Fig 3. NR1 and GluR1 gene expression

(A) NR1 expression. (A1) WT NR1 expression is reported as fold change relative to adult Hipp. No differences were found between Hipp and FC in adults or juveniles. (A2) NR1 expression in GLS1 het samples are reported as fold change relative to matched WT samples. NR1 expression was down regulated in Hipp (at trend level) and FC of adults, but not juveniles. (B) GluR1 expression. (B1) WT GluR1 expression is reported as fold change relative to adult Hipp levels. GluR1 expression was significantly lower in the FC than in the Hipp of both adult and juvenile samples. (B2), GluR1 expression levels in GLS1 hets are reported as fold change relative to matched WT mice. No genotypic differences were found. See Fig 2 legend for definition of significance symbols.

Fig 4. NR1 protein levels

NR1 protein was reduced in the Hipp of adult GLS1 het mice. Representative examples of NR1 (~120 kDa) and GAPDH at (~38 kDa) bands for total protein samples (H), synaptosomal membrane fractions (LP1) and cytosolic fractions (S3) were resolved by SDS-PAGE (shown above). The histograms depict relative mean levels of NR1 in WT and GLS1 het mice. Data were combined from two independent experiments. Significant genotypic differences were found in LP1. ◇ t-test, p < 0.05.
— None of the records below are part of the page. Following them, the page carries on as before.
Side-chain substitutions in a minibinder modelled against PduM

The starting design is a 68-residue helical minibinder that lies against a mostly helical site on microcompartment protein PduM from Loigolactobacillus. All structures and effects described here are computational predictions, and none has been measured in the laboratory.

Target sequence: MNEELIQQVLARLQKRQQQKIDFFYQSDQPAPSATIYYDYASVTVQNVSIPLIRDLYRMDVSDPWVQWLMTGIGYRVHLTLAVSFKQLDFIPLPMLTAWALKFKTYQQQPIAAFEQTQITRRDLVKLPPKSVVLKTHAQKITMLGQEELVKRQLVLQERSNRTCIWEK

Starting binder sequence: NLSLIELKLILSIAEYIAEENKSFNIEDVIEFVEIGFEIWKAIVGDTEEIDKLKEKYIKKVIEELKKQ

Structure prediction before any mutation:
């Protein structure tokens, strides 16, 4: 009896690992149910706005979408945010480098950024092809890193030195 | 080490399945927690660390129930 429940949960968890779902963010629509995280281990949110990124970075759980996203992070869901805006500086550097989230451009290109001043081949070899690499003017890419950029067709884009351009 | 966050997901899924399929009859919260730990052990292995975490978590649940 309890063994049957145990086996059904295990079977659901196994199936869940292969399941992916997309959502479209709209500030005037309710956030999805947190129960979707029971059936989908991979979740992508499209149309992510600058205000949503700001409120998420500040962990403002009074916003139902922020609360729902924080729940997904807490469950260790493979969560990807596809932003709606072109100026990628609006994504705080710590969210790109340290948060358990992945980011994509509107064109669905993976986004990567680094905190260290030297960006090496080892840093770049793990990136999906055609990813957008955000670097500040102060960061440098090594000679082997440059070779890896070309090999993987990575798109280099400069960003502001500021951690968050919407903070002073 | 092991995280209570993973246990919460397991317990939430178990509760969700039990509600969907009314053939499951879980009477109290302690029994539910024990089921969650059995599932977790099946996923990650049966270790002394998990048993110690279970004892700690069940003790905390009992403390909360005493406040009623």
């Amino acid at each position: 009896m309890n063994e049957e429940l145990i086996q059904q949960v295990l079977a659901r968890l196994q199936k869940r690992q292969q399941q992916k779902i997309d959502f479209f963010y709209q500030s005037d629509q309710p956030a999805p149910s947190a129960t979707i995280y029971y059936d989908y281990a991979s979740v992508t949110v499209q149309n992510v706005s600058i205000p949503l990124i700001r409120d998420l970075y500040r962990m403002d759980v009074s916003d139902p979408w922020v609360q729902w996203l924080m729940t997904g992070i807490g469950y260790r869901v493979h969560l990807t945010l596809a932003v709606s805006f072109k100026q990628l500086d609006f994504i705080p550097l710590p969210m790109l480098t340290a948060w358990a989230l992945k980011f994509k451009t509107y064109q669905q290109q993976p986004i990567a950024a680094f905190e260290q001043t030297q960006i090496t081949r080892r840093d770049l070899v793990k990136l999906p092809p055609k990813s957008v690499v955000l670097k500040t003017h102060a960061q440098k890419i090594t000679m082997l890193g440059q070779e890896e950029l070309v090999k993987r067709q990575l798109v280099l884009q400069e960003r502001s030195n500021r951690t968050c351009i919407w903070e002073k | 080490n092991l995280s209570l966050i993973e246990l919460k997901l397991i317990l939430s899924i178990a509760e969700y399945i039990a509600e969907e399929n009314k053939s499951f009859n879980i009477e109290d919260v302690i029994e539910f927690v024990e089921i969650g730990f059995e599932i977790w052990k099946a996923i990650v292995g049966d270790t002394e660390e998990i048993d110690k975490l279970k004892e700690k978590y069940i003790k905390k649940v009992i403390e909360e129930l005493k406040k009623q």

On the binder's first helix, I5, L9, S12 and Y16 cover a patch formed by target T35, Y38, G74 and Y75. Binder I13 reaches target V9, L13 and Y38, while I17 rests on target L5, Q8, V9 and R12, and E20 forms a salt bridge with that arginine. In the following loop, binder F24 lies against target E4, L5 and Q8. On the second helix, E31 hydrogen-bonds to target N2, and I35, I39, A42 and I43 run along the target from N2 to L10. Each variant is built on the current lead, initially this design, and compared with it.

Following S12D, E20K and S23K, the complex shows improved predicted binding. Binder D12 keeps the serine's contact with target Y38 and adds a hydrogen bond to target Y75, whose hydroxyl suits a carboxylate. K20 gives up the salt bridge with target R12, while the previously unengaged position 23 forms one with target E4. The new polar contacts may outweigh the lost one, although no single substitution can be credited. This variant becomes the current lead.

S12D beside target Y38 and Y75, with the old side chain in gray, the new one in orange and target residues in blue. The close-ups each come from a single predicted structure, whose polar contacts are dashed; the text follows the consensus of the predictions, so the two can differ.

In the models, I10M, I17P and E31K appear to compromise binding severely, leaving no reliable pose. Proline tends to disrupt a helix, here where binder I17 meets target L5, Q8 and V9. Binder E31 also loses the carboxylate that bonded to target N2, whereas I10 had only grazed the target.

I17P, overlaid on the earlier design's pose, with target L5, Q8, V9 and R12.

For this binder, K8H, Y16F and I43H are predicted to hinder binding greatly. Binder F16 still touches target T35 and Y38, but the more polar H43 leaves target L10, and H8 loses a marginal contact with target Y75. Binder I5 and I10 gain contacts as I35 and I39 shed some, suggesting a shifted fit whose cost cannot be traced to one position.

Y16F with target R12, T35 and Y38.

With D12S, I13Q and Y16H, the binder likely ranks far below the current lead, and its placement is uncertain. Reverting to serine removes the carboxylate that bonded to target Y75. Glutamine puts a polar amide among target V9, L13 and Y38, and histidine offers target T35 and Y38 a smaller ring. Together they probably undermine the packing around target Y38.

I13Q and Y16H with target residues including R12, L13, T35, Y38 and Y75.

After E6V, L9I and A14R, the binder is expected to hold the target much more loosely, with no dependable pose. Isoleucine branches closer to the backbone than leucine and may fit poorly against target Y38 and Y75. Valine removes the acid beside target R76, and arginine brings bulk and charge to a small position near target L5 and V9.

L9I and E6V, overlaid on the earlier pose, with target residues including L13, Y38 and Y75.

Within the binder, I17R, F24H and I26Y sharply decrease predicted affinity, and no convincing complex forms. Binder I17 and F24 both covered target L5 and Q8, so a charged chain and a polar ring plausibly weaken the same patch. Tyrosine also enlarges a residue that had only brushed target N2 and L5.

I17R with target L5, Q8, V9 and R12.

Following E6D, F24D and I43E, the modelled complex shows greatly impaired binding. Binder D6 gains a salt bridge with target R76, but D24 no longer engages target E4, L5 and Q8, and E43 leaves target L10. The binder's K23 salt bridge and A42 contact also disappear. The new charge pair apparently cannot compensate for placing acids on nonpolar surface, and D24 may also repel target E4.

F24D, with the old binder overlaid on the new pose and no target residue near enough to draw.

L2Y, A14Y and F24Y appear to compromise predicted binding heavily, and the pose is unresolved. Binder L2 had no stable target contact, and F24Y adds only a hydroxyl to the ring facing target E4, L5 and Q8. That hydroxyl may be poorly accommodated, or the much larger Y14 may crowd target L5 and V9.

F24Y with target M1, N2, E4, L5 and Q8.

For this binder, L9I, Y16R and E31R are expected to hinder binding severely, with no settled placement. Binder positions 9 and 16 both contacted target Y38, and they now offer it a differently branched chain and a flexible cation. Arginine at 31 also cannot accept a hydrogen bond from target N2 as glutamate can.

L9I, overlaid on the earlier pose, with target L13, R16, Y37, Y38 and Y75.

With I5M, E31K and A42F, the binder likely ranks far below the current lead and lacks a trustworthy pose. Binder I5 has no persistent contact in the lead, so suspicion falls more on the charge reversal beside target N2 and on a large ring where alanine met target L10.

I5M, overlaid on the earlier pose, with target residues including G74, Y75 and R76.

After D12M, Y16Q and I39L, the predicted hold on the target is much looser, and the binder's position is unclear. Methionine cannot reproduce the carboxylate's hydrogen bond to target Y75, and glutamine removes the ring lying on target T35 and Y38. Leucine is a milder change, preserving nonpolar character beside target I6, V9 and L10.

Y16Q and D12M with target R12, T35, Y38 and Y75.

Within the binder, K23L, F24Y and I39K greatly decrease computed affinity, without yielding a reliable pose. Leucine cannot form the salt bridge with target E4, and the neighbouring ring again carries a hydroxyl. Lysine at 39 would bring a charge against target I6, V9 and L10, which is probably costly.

Fig 5. Fear conditioning in adult and juvenile mice

(A) Fear conditioning in adult WT and GLS1 het mice. (A1) On Day 1 (Training), all animals showed increasing levels of freezing during tone presentation, indicating the acquisition of a fear response. (A2), On Day 2 (Tone Test), all animals showed enhanced freezing during the tone period compared to the pre-tone period. (A3) On Day 3 (Context Test), GLS1 hets showed significantly reduced contextual learning. (B) Fear conditioning in juvenile WT and GLS1 het mice. (B1) On Day 1, animals showed increasing levels of freezing during tone presentation, indicating the acquisition of a fear response. (B2) On Day 2, both genotypes showed increased freezing when presented with the tone in a different context. (B3) On day 3, no genotypic differences in contextual learning were seen. ◇ t-test, p < 0.05.